The COA can only spot anomalies in official transactions that have or should have a paper trail. It cannot spot widespread corruption in the use of funds for so-called “community livelihood” where “NPA surrenderees” typically receive only a bag of grocery items or ₱5,000 cash reward out of the ₱65,000 they are supposed to get. It also cannot spot bloated reports of CAFGU recruitment, false reports of days of military operations, delays in disbursement of salaries and allowances of paramilitaries, granting of “reward” money, and now, kickbacks in infrastructure projects under the Barangay Development Program of the National Task Force to End Local Communist Armed Conflict (NTF-ELCAC).
Military sources have also revealed widespread corruption in ghost or substandard purchases of spare parts. Many in the AFP believe this is one of the reasons behind the successive accidents over recent months involving military land vehicles and aerial assets.

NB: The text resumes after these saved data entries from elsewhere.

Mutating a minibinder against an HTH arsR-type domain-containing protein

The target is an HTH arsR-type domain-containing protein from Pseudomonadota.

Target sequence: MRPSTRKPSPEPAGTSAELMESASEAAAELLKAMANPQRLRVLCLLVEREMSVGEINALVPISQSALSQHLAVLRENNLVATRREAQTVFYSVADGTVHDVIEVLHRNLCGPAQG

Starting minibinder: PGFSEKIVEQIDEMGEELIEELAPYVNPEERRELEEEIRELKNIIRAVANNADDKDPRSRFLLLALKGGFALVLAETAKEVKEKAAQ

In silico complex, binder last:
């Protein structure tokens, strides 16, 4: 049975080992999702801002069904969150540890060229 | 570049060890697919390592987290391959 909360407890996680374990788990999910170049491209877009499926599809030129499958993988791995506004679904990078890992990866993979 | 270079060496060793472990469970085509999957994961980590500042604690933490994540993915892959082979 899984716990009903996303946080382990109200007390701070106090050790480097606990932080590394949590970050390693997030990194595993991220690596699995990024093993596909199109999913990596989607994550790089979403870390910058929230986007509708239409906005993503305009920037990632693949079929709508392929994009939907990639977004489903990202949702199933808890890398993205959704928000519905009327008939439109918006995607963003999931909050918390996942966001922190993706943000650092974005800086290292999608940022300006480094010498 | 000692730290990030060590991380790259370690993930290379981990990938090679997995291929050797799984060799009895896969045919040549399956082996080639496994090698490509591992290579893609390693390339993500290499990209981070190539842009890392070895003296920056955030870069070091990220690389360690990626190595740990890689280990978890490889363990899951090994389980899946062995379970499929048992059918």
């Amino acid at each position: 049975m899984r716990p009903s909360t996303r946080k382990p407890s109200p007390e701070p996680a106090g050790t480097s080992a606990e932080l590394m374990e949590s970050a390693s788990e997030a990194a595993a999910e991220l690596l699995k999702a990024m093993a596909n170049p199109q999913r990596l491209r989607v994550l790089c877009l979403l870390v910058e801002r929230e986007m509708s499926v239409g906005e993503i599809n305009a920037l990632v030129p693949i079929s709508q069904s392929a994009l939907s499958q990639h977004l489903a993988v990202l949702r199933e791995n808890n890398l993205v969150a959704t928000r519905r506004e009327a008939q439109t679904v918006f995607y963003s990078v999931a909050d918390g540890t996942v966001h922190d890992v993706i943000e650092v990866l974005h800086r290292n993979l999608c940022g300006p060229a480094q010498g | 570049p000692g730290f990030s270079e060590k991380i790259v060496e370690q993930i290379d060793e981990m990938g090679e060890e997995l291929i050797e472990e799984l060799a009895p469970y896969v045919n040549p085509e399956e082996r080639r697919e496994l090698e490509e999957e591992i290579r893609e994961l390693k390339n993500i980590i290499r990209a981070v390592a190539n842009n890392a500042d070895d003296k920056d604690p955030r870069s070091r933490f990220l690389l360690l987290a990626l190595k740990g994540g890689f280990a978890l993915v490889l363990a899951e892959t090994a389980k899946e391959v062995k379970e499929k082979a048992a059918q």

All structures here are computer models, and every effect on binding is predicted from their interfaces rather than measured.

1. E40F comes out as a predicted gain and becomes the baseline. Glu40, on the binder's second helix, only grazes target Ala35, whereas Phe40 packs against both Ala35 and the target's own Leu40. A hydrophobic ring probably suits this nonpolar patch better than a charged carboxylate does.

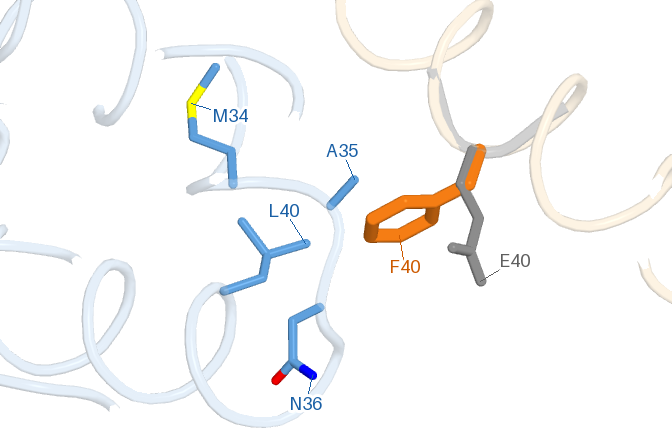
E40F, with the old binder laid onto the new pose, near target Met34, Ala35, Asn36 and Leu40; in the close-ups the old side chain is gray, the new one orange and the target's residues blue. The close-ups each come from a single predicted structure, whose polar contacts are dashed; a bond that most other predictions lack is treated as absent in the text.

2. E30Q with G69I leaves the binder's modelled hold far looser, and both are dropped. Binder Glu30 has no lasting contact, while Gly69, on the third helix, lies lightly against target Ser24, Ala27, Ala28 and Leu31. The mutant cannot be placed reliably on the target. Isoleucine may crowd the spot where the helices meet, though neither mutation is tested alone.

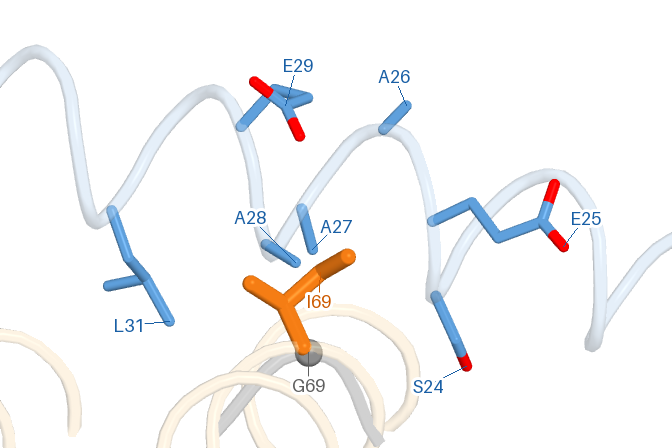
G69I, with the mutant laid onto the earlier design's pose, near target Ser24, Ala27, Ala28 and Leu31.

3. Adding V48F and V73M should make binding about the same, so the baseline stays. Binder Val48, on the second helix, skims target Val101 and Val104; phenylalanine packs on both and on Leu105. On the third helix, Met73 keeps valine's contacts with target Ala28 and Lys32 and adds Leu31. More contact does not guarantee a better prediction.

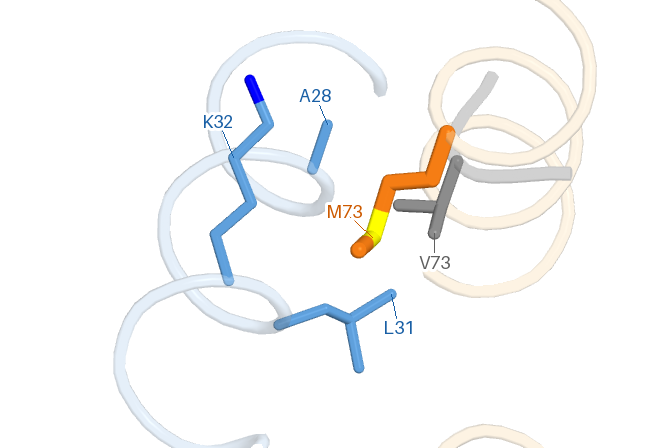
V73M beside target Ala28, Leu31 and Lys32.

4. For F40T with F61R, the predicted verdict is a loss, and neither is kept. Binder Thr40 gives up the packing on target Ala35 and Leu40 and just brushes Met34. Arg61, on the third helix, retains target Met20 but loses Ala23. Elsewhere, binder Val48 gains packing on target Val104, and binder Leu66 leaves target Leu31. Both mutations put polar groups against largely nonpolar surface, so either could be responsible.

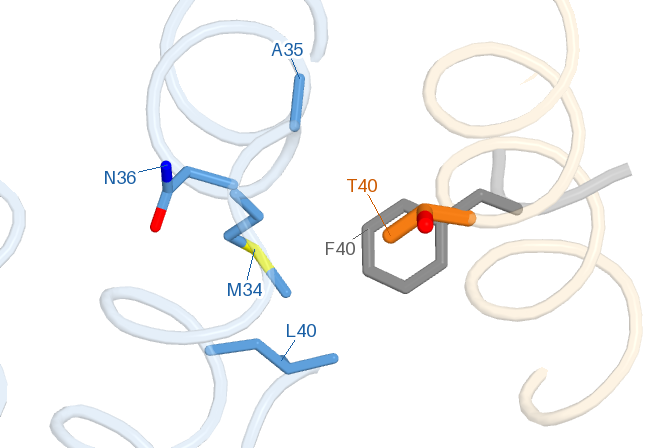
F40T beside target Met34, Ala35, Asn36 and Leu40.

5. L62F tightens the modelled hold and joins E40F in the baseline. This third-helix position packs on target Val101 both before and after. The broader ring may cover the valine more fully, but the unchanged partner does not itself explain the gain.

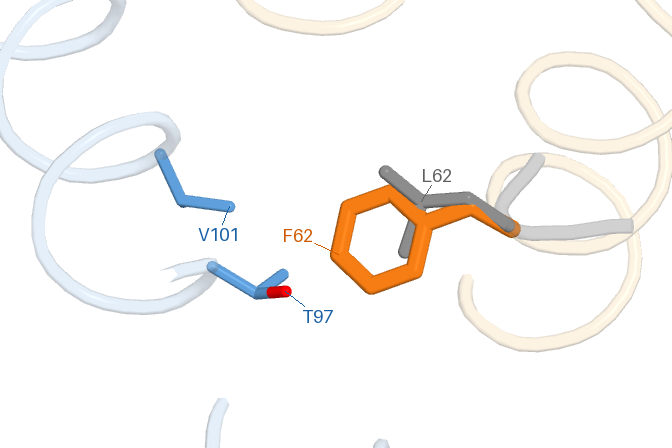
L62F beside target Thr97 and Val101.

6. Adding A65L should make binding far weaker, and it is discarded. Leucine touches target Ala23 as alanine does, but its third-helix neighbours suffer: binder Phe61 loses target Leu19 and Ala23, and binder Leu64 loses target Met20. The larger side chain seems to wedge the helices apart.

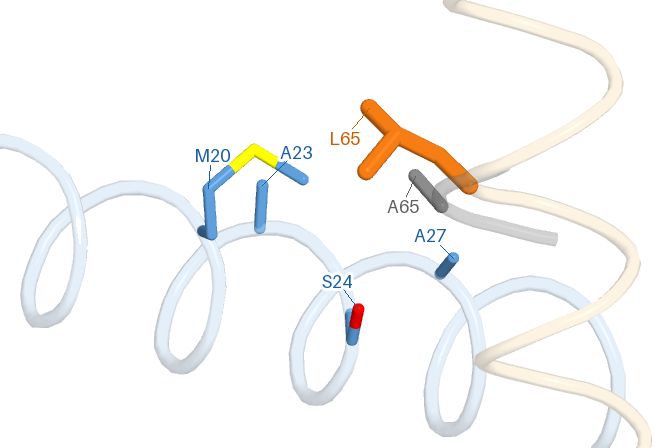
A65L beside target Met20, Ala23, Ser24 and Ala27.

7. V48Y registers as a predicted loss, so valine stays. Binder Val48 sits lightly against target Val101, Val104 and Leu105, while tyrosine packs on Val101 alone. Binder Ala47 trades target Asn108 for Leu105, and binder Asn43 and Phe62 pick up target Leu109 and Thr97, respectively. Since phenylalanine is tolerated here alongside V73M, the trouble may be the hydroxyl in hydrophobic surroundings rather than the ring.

The higher in the AFP and PNP echelon, the bigger the corruption. Military and police claims of “professionalism” are but a thin veil to hide the rotten core of the AFP and PNP and grave abuses of human rights perpetrated by soldiers and police in the course of their operations.
The corrupt AFP and PNP, defenders of the rotten system and the monstrous Duterte regime, are incapable of defeating the New People’s Army (NPA) and the revolutionary movement. Corruption is only making the regime’s counterinsurgency operations, more than ever reliant on expensive military hardware, even more unsustainable and counterproductive.
Corruption from the top down exacerbates the deep disunity and factionalism within and between the AFP and PNP. The NPA must take advantage of the lack of cohesion and inability of the AFP and PNP to cooperate and coordinate their actions.
The broad masses, especially the peasant masses in the countryside, are fully aware and enraged how the military and its officers defraud and oppress them. By mulcting the people’s money, the AFP and PNP are only stoking further the people’s disgust, galvanizing them to take action against military and police oppression and rousing them to wage revolutionary struggle.